Having a family history of DM is a risk factor for women with GDM in developing T2DM [6]. A pregnant woman is 2.3 times more likely to develop GDM if the family member with T2DM is a parent, 8.4 times greater if it is a sibling, and 8 times greater if the mother of the pregnant woman was diagnosed with GDM during her own pregnancy [28]. Therefore, it is essential to advertise that GDM screening should be performed between 24 and 28 weeks of pregnancy if there is an incidence of DM in the immediate family. It is also important to promote interventions, such as a proper diet, exercise, and lifestyle modification to prevent GDM [29].

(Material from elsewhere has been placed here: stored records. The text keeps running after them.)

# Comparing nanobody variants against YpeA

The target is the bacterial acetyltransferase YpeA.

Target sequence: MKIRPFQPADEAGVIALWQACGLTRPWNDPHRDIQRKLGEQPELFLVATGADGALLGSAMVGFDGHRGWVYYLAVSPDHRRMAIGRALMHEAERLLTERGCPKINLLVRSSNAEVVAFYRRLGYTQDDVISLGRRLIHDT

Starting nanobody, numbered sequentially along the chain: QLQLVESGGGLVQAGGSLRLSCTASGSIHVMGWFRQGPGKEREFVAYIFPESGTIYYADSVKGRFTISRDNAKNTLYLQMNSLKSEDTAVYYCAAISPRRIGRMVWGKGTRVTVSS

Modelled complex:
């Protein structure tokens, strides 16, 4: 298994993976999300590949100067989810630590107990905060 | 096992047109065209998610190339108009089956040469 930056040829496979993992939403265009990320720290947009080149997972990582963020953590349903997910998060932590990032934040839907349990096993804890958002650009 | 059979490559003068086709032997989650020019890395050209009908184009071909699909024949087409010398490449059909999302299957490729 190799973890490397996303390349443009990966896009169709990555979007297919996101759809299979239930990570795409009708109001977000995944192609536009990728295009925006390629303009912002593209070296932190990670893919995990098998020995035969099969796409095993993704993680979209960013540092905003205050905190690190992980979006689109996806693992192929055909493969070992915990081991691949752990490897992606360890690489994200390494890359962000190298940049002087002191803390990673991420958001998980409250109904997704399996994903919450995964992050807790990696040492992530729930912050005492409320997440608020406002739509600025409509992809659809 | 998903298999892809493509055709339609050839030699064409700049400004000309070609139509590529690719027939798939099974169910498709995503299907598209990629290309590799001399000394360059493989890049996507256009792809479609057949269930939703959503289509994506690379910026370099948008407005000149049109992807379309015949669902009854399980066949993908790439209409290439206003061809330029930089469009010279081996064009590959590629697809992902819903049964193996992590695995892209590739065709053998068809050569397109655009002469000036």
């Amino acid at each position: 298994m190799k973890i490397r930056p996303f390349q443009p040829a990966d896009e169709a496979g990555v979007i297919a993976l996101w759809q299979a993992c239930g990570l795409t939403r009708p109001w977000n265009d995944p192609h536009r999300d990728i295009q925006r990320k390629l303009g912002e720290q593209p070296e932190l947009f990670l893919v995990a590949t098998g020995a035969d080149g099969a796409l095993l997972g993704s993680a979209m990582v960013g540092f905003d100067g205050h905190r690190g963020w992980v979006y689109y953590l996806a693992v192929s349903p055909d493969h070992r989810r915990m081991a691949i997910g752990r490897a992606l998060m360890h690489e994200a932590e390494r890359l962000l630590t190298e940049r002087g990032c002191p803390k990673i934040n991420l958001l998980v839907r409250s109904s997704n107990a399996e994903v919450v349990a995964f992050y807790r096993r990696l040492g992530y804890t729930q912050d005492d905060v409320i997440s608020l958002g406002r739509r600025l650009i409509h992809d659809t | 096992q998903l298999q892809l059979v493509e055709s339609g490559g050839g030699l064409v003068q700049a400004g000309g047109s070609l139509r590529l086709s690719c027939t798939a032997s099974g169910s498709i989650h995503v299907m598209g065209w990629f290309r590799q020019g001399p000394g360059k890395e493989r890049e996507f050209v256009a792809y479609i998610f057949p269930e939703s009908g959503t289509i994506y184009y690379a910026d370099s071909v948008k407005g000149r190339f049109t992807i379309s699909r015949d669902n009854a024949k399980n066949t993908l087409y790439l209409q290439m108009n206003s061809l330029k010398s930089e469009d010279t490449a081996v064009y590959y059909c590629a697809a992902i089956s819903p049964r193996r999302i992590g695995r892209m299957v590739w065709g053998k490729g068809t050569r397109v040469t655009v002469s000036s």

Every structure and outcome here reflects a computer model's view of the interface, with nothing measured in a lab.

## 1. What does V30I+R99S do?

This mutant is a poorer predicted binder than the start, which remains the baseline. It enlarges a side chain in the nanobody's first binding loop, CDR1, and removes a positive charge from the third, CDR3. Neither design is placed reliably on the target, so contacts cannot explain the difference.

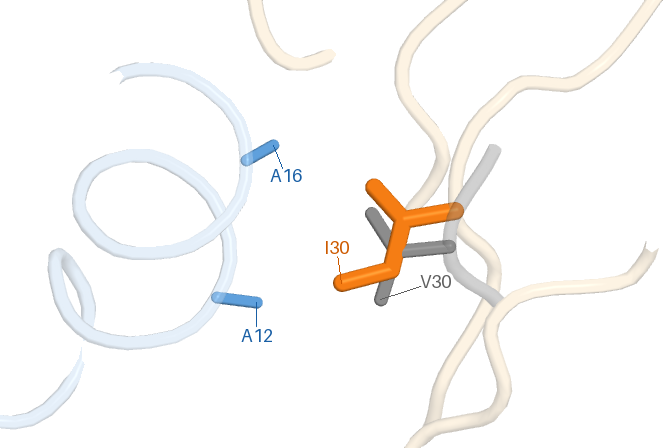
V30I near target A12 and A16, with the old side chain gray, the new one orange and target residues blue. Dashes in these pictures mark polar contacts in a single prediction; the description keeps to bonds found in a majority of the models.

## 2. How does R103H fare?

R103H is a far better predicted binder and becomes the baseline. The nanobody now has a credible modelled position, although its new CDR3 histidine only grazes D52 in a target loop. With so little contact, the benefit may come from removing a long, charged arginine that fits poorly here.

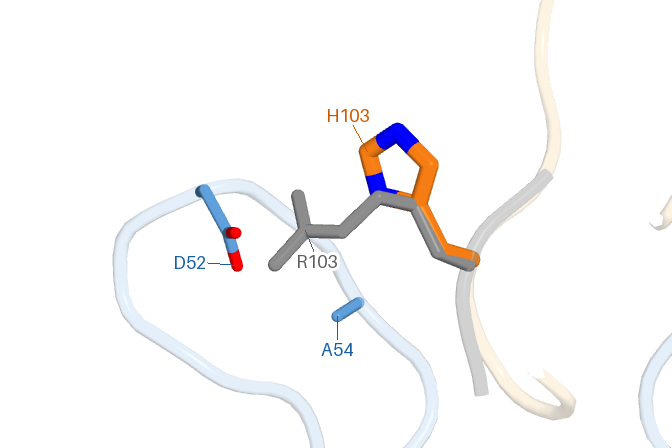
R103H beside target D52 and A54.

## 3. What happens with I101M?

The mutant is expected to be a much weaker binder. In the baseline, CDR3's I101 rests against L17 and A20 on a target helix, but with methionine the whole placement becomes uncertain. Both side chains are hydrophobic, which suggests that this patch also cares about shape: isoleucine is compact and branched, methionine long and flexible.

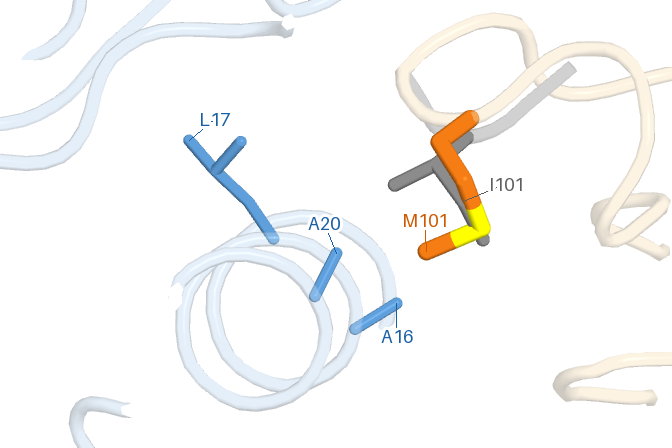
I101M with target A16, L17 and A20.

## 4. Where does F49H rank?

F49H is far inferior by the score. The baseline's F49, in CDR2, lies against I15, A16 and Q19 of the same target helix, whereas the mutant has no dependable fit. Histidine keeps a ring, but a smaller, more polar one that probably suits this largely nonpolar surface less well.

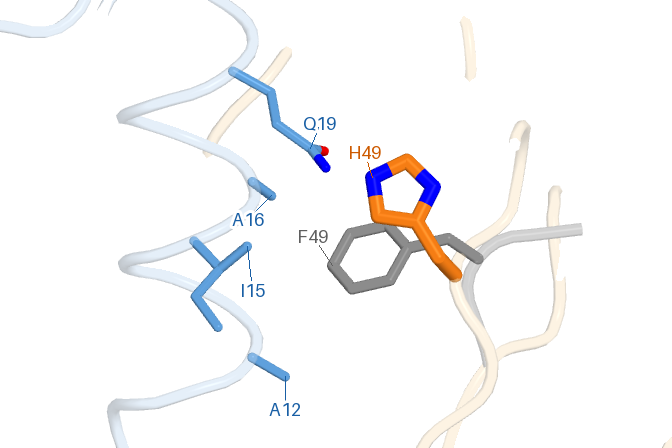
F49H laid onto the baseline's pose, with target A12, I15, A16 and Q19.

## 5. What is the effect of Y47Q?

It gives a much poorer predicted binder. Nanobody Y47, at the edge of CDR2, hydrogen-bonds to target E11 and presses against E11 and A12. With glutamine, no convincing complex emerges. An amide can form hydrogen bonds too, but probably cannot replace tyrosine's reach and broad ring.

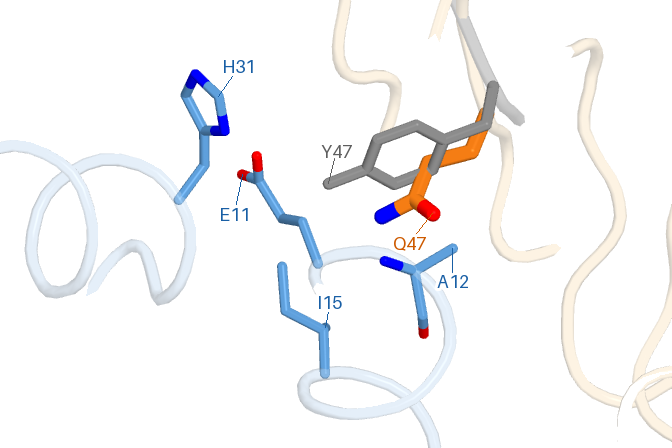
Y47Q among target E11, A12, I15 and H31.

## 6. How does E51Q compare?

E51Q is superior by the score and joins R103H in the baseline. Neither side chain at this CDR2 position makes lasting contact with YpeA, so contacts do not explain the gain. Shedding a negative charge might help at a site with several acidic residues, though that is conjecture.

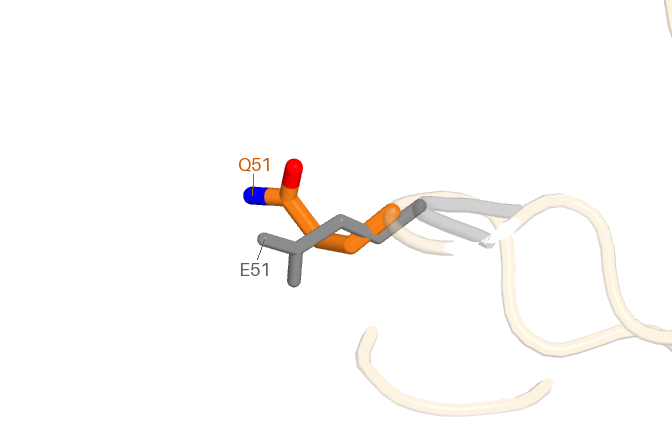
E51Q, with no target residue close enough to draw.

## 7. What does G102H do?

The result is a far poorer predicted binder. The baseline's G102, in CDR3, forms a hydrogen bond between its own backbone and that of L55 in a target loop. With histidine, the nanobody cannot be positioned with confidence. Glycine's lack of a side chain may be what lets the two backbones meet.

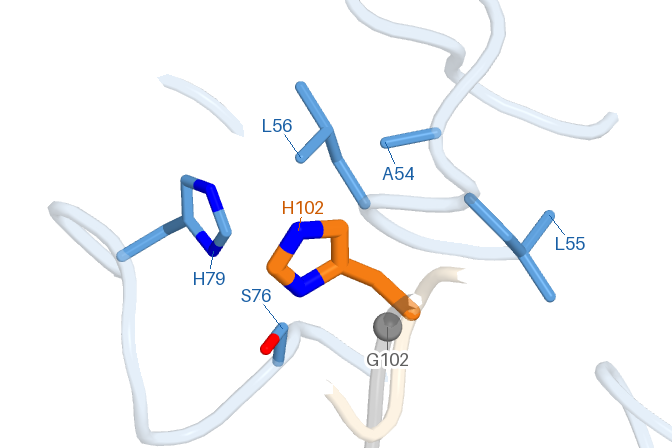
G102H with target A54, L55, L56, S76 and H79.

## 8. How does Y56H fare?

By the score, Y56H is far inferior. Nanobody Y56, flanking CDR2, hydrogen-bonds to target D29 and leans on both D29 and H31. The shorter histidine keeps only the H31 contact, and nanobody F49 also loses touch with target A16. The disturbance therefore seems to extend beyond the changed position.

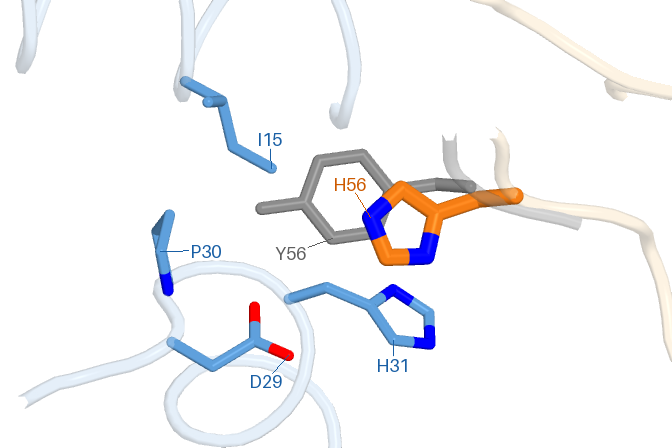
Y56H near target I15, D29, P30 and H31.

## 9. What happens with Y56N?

Finally, though education was not a significant factor affecting breastfeeding intention, it was one of the general characteristics that induced significant differences in breastfeeding intention. In previous studies, the higher the education level, the higher was GDM-related breastfeeding knowledge [15, 30] and the higher the breastfeeding practice rate [31]. Therefore, during breastfeeding education, considering pregnant women with low education or illiteracy, complicated medical contents and terminologies should be thoroughly explained and simplified, and audiovisual materials, such as pictures and videos, should be used to aid understanding. Furthermore, it is necessary to promote the effectiveness of breastfeeding education through community, national campaigns, and publicity (e.g., TV and radio) [30] and by medical personnel.
This study had some limitations. The data for this study were collected from participants in one hospital in Nepal, selected via convenience sampling method. Thus, the results cannot be generalized to all pregnant women in Nepal. Additionally, since breastfeeding intention is limited to pregnant women, more work is needed to identify an effective intervention point by tracking the timing of changes in breastfeeding intention after childbirth and to explore what other factors affect it, apart from GDM-related breastfeeding knowledge and GDM-related breastfeeding health beliefs. Further research should verify the effectiveness of an integrated breastfeeding intervention program to improve the breastfeeding intention of pregnant women and increase the rate of breastfeeding practice.